康熙帝猛地站起身来,大喜,“果真如此!”
温宪喜极而泣,连连点头。
五月八日,德妃总算是恢复意识,虽身体极其虚弱,然也算得上是抢救回来,虽需要常年喝着药调理身子,然好歹是救回来了。
胤禛得知这喜事,自然是欣喜的,然他并没有在知道的第一时间入宫,而是拖延了半个时辰后才进宫。
等着胤禛来时,德妃早已又陷入了沉睡中,胤禛只能从旁人的话语中得知情况。胤祯又喜又怒地给了他一拳,“你怎么这个时候来来,额娘都睡着了。”
胤禛冲着他点点头,又看着身旁满脸倦色的温宪,低声道,“让你回去休息,怎的不听。”
温宪的面上还残留着泪痕,眼下也顾不得去看这些,她笑道,“若不是如此,还不能够亲眼看到额娘清醒,我待会再回去。”
胤禛点点头,看着屋内的情况后,半晌便离开了。
温宪更为敏锐,站在原地看着胤禛离开的背影,回头看着胤祯,“四哥怎么了?”
胤祯有些摸不着头脑,“有什么不对劲的地方吗?”
“……不和你说了。”温宪把这个大龄弟弟丢开,把永和宫的宫女寻来,这才得知在胤祯回来的那天,德妃把殿内的人都赶出来同胤禛聊过了。温宪为此蹙眉,额娘同四哥聊?
那种时候,能聊些什么?
几日后,就连胤祯也注意到不同的地方,胤禛几乎不会在德妃清醒的时候出现在永和宫,哪怕是早上来看望,也常是过早或者过晚,寻常看不到人。
胤祯斟酌了半天后,没有鲁莽地寻了胤禛,而是悄悄把温宪拉来了。
温宪凝眉,而后看了眼胤祯,“我大概知道是什么事情了,你别在额娘面前提起此事。”
胤祯翻了个白眼,“我又不是傻瓜,额娘眼下的情况,又不能去刺激她。”德妃的情况虽在渐渐好转,不过还是很虚弱。

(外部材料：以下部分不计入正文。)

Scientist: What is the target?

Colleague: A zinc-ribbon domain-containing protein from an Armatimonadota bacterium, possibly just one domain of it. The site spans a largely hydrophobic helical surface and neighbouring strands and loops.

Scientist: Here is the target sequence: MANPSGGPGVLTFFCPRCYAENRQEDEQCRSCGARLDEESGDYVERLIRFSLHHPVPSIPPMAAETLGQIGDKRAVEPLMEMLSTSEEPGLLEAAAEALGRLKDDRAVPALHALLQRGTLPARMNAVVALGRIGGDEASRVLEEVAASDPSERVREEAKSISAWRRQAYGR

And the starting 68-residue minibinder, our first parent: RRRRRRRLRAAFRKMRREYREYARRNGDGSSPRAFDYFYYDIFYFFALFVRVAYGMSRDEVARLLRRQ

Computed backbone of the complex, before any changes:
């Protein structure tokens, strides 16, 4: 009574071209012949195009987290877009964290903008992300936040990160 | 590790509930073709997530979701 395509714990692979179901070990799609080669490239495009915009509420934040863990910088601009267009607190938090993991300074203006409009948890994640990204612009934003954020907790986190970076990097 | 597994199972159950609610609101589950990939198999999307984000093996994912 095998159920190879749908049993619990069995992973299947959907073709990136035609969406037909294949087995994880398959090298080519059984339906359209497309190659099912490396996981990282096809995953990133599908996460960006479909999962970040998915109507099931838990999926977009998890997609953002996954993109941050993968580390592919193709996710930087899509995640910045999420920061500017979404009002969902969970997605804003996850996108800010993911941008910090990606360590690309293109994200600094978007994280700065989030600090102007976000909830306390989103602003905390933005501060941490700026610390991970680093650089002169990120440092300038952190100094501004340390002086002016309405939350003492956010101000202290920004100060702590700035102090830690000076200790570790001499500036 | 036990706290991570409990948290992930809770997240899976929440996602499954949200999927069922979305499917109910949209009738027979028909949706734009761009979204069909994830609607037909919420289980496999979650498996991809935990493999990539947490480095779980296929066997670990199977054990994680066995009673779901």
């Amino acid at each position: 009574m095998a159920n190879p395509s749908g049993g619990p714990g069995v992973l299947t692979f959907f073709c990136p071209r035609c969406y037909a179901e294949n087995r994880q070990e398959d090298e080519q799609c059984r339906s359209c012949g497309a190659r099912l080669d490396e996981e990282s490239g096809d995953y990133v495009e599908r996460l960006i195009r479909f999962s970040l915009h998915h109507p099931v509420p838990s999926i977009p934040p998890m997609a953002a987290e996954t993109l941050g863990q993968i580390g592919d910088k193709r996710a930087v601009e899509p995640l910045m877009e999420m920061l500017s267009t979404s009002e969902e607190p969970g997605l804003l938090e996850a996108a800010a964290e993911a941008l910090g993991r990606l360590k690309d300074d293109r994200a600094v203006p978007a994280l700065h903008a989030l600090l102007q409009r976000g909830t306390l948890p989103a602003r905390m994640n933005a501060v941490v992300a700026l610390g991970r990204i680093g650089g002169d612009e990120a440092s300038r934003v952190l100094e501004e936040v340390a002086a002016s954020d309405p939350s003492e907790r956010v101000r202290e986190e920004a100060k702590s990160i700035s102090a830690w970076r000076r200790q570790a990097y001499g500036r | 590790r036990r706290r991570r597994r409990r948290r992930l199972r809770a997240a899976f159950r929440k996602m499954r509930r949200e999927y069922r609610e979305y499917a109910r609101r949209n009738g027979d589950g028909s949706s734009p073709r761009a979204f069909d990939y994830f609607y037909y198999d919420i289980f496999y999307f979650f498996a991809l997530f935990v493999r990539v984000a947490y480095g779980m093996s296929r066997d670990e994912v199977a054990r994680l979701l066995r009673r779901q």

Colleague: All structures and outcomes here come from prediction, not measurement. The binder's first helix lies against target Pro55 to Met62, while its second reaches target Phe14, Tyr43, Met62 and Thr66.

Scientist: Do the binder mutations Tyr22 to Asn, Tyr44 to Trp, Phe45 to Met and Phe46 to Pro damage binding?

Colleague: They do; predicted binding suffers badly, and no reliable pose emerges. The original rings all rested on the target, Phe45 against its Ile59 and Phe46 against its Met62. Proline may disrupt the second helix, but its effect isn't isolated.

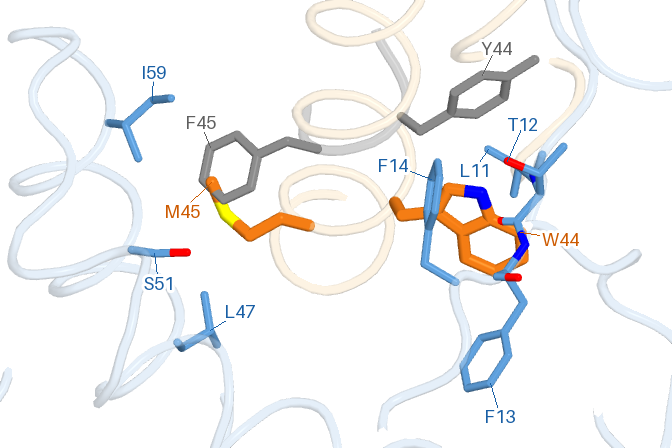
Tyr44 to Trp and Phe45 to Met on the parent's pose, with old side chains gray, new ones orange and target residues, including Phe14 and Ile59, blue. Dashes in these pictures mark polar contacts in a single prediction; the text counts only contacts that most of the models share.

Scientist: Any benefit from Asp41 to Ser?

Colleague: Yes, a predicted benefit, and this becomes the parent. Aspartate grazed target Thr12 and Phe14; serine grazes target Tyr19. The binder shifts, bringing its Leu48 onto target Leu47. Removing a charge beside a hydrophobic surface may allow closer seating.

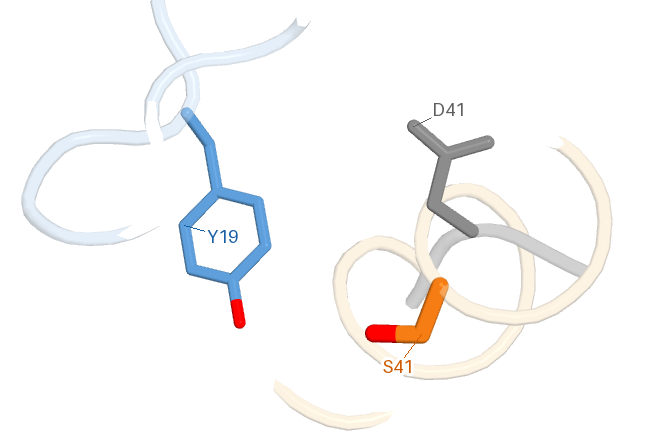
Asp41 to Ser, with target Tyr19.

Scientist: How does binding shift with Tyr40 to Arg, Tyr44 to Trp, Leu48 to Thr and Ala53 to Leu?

温宪道,“四哥那里也不要去烦他了,他想怎么做便怎么做。”她一锤定音,“这也不是四哥的错,若是额娘想见他,自然会说。若是不想,这样子对四哥反倒是好事。”
胤祯仍有些不解,“四哥怎么会不想同额娘说说话?”毕竟德妃刚刚死里逃生,那可不是轻易的事情。
温宪眼含着怜悯之色,“十四回去吃点核桃,别说话了。”
……
雍亲王府。
温凉在外面开始有蝉鸣声起时,意识到眼下已经是夏日。江南已经安稳数月不曾发生何事,就连温凉一直派人紧盯着的噶礼也没什么太大的动静。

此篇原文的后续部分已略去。